*Problem to work on:*
Write the entries out again exactly as they stand, but without the pictures.

[Items listed in a dataset]
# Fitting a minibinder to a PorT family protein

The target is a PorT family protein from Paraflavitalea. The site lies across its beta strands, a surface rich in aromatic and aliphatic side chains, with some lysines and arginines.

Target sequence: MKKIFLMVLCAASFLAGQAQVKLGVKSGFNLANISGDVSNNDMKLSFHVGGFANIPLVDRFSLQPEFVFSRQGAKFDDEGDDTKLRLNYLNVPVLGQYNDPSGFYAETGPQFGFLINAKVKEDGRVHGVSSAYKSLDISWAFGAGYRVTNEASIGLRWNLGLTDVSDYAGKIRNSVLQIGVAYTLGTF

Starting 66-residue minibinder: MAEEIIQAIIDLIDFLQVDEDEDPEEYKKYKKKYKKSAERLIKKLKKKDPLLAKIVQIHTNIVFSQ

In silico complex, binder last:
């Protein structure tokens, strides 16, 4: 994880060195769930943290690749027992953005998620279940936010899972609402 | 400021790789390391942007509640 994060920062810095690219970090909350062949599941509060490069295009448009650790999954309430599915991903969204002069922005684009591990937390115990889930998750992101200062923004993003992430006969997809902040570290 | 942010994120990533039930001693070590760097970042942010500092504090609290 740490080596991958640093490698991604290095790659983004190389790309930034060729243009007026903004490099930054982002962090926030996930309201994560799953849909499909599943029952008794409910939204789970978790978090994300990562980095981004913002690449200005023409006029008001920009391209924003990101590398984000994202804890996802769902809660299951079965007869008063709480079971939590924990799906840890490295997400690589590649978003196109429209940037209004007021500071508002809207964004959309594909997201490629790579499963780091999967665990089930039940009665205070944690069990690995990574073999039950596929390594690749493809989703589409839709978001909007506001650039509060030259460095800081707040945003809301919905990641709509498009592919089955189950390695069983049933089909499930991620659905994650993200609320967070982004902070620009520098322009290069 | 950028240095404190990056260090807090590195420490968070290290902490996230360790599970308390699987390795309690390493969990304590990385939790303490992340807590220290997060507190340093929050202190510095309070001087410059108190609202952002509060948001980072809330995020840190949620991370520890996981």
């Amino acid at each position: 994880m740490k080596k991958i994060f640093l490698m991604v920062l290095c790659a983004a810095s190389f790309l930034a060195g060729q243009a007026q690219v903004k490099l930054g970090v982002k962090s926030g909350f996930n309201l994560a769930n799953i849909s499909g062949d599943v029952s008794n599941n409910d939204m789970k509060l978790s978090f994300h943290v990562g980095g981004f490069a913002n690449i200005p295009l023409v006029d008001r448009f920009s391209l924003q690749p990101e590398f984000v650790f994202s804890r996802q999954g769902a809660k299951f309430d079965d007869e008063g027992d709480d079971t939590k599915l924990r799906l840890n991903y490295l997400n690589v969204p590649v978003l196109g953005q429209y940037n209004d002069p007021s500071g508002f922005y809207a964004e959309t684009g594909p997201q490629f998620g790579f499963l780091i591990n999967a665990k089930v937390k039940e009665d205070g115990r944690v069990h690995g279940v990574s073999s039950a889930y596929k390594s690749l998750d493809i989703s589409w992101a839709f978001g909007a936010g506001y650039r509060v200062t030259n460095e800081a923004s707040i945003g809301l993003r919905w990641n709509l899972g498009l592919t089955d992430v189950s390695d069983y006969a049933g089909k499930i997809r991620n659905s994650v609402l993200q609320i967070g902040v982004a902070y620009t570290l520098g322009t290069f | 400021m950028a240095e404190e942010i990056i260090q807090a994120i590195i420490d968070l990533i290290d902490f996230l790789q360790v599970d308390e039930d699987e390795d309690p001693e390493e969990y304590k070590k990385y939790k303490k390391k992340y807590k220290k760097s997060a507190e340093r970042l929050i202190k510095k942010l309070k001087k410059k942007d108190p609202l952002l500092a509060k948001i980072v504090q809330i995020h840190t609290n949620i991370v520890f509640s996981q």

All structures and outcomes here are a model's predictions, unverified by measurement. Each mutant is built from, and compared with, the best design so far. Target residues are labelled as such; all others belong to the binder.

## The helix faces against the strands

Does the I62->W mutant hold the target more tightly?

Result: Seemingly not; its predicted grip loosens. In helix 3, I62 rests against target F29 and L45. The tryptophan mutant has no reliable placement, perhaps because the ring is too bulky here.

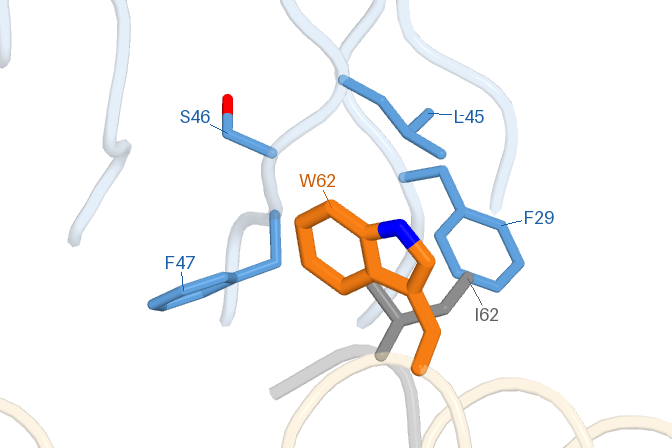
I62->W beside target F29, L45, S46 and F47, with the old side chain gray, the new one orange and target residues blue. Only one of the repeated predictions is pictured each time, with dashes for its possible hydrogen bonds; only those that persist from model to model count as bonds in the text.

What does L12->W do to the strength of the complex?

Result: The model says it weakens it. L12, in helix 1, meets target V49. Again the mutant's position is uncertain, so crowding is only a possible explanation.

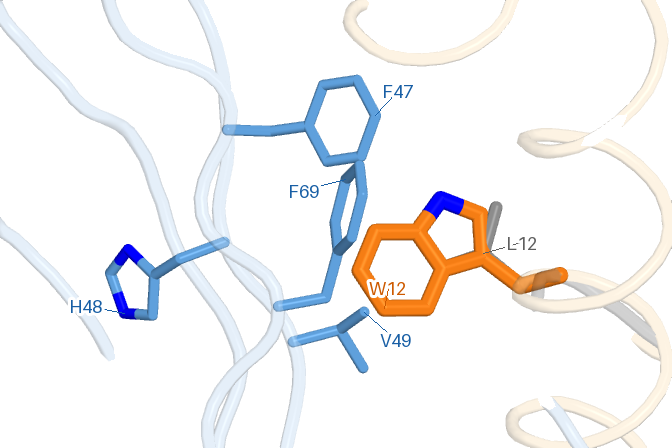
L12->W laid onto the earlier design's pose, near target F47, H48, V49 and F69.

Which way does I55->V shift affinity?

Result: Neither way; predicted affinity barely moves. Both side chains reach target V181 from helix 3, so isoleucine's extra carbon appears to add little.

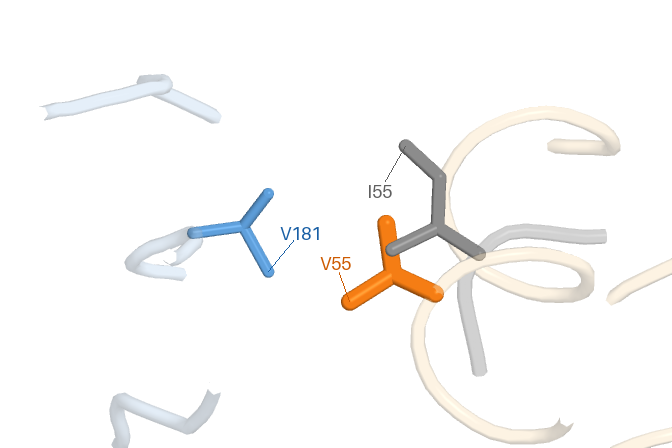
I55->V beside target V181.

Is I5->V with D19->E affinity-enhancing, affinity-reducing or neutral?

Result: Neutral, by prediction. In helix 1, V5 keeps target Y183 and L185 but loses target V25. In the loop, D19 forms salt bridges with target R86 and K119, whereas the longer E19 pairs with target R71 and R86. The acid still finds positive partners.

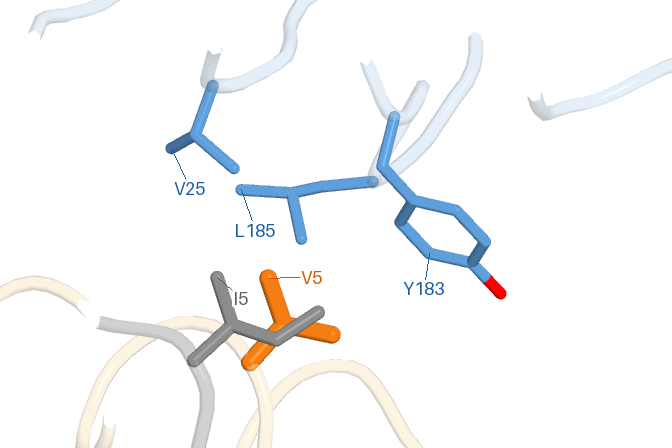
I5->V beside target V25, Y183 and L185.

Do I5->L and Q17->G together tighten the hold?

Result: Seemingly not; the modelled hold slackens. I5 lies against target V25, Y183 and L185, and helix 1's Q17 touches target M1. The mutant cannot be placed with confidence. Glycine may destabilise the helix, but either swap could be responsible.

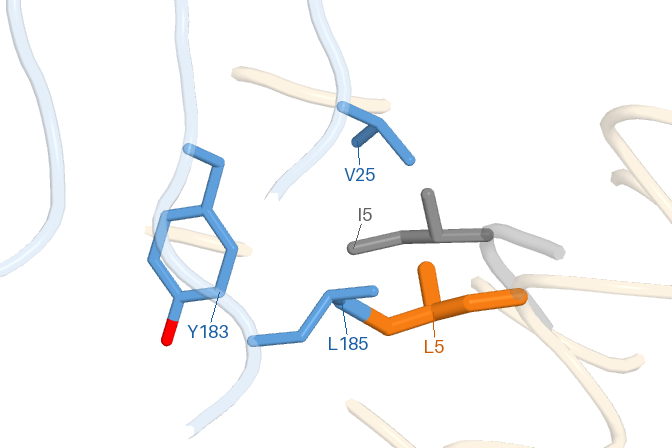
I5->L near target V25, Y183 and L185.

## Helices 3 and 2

*Answer box:*
# Fitting a minibinder to a PorT family protein

The target is a PorT family protein from Paraflavitalea. The site lies across its beta strands, a surface rich in aromatic and aliphatic side chains, with some lysines and arginines.

Target sequence: MKKIFLMVLCAASFLAGQAQVKLGVKSGFNLANISGDVSNNDMKLSFHVGGFANIPLVDRFSLQPEFVFSRQGAKFDDEGDDTKLRLNYLNVPVLGQYNDPSGFYAETGPQFGFLINAKVKEDGRVHGVSSAYKSLDISWAFGAGYRVTNEASIGLRWNLGLTDVSDYAGKIRNSVLQIGVAYTLGTF

Starting 66-residue minibinder: MAEEIIQAIIDLIDFLQVDEDEDPEEYKKYKKKYKKSAERLIKKLKKKDPLLAKIVQIHTNIVFSQ

In silico complex, binder last:
């Protein structure tokens, strides 16, 4: 994880060195769930943290690749027992953005998620279940936010899972609402 | 400021790789390391942007509640 994060920062810095690219970090909350062949599941509060490069295009448009650790999954309430599915991903969204002069922005684009591990937390115990889930998750992101200062923004993003992430006969997809902040570290 | 942010994120990533039930001693070590760097970042942010500092504090609290 740490080596991958640093490698991604290095790659983004190389790309930034060729243009007026903004490099930054982002962090926030996930309201994560799953849909499909599943029952008794409910939204789970978790978090994300990562980095981004913002690449200005023409006029008001920009391209924003990101590398984000994202804890996802769902809660299951079965007869008063709480079971939590924990799906840890490295997400690589590649978003196109429209940037209004007021500071508002809207964004959309594909997201490629790579499963780091999967665990089930039940009665205070944690069990690995990574073999039950596929390594690749493809989703589409839709978001909007506001650039509060030259460095800081707040945003809301919905990641709509498009592919089955189950390695069983049933089909499930991620659905994650993200609320967070982004902070620009520098322009290069 | 950028240095404190990056260090807090590195420490968070290290902490996230360790599970308390699987390795309690390493969990304590990385939790303490992340807590220290997060507190340093929050202190510095309070001087410059108190609202952002509060948001980072809330995020840190949620991370520890996981």
């Amino acid at each position: 994880m740490k080596k991958i994060f640093l490698m991604v920062l290095c790659a983004a810095s190389f790309l930034a060195g060729q243009a007026q690219v903004k490099l930054g970090v982002k962090s926030g909350f996930n309201l994560a769930n799953i849909s499909g062949d599943v029952s008794n599941n409910d939204m789970k509060l978790s978090f994300h943290v990562g980095g981004f490069a913002n690449i200005p295009l023409v006029d008001r448009f920009s391209l924003q690749p990101e590398f984000v650790f994202s804890r996802q999954g769902a809660k299951f309430d079965d007869e008063g027992d709480d079971t939590k599915l924990r799906l840890n991903y490295l997400n690589v969204p590649v978003l196109g953005q429209y940037n209004d002069p007021s500071g508002f922005y809207a964004e959309t684009g594909p997201q490629f998620g790579f499963l780091i591990n999967a665990k089930v937390k039940e009665d205070g115990r944690v069990h690995g279940v990574s073999s039950a889930y596929k390594s690749l998750d493809i989703s589409w992101a839709f978001g909007a936010g506001y650039r509060v200062t030259n460095e800081a923004s707040i945003g809301l993003r919905w990641n709509l899972g498009l592919t089955d992430v189950s390695d069983y006969a049933g089909k499930i997809r991620n659905s994650v609402l993200q609320i967070g902040v982004a902070y620009t570290l520098g322009t290069f | 400021m950028a240095e404190e942010i990056i260090q807090a994120i590195i420490d968070l990533i290290d902490f996230l790789q360790v599970d308390e039930d699987e390795d309690p001693e390493e969990y304590k070590k990385y939790k303490k390391k992340y807590k220290k760097s997060a507190e340093r970042l929050i202190k510095k942010l309070k001087k410059k942007d108190p609202l952002l500092a509060k948001i980072v504090q809330i995020h840190t609290n949620i991370v520890f509640s996981q």

All structures and outcomes here are a model's predictions, unverified by measurement. Each mutant is built from, and compared with, the best design so far. Target residues are labelled as such; all others belong to the binder.

## The helix faces against the strands

Does the I62->W mutant hold the target more tightly?

Result: Seemingly not; its predicted grip loosens. In helix 3, I62 rests against target F29 and L45. The tryptophan mutant has no reliable placement, perhaps because the ring is too bulky here.

I62->W beside target F29, L45, S46 and F47, with the old side chain gray, the new one orange and target residues blue. Only one of the repeated predictions is pictured each time, with dashes for its possible hydrogen bonds; only those that persist from model to model count as bonds in the text.

What does L12->W do to the strength of the complex?

Result: The model says it weakens it. L12, in helix 1, meets target V49. Again the mutant's position is uncertain, so crowding is only a possible explanation.

L12->W laid onto the earlier design's pose, near target F47, H48, V49 and F69.

Which way does I55->V shift affinity?

Result: Neither way; predicted affinity barely moves. Both side chains reach target V181 from helix 3, so isoleucine's extra carbon appears to add little.

I55->V beside target V181.

Is I5->V with D19->E affinity-enhancing, affinity-reducing or neutral?

Result: Neutral, by prediction. In helix 1, V5 keeps target Y183 and L185 but loses target V25. In the loop, D19 forms salt bridges with target R86 and K119, whereas the longer E19 pairs with target R71 and R86. The acid still finds positive partners.

I5->V beside target V25, Y183 and L185.

Do I5->L and Q17->G together tighten the hold?

Result: Seemingly not; the modelled hold slackens. I5 lies against target V25, Y183 and L185, and helix 1's Q17 touches target M1. The mutant cannot be placed with confidence. Glycine may destabilise the helix, but either swap could be responsible.

I5->L near target V25, Y183 and L185.

## Helices 3 and 2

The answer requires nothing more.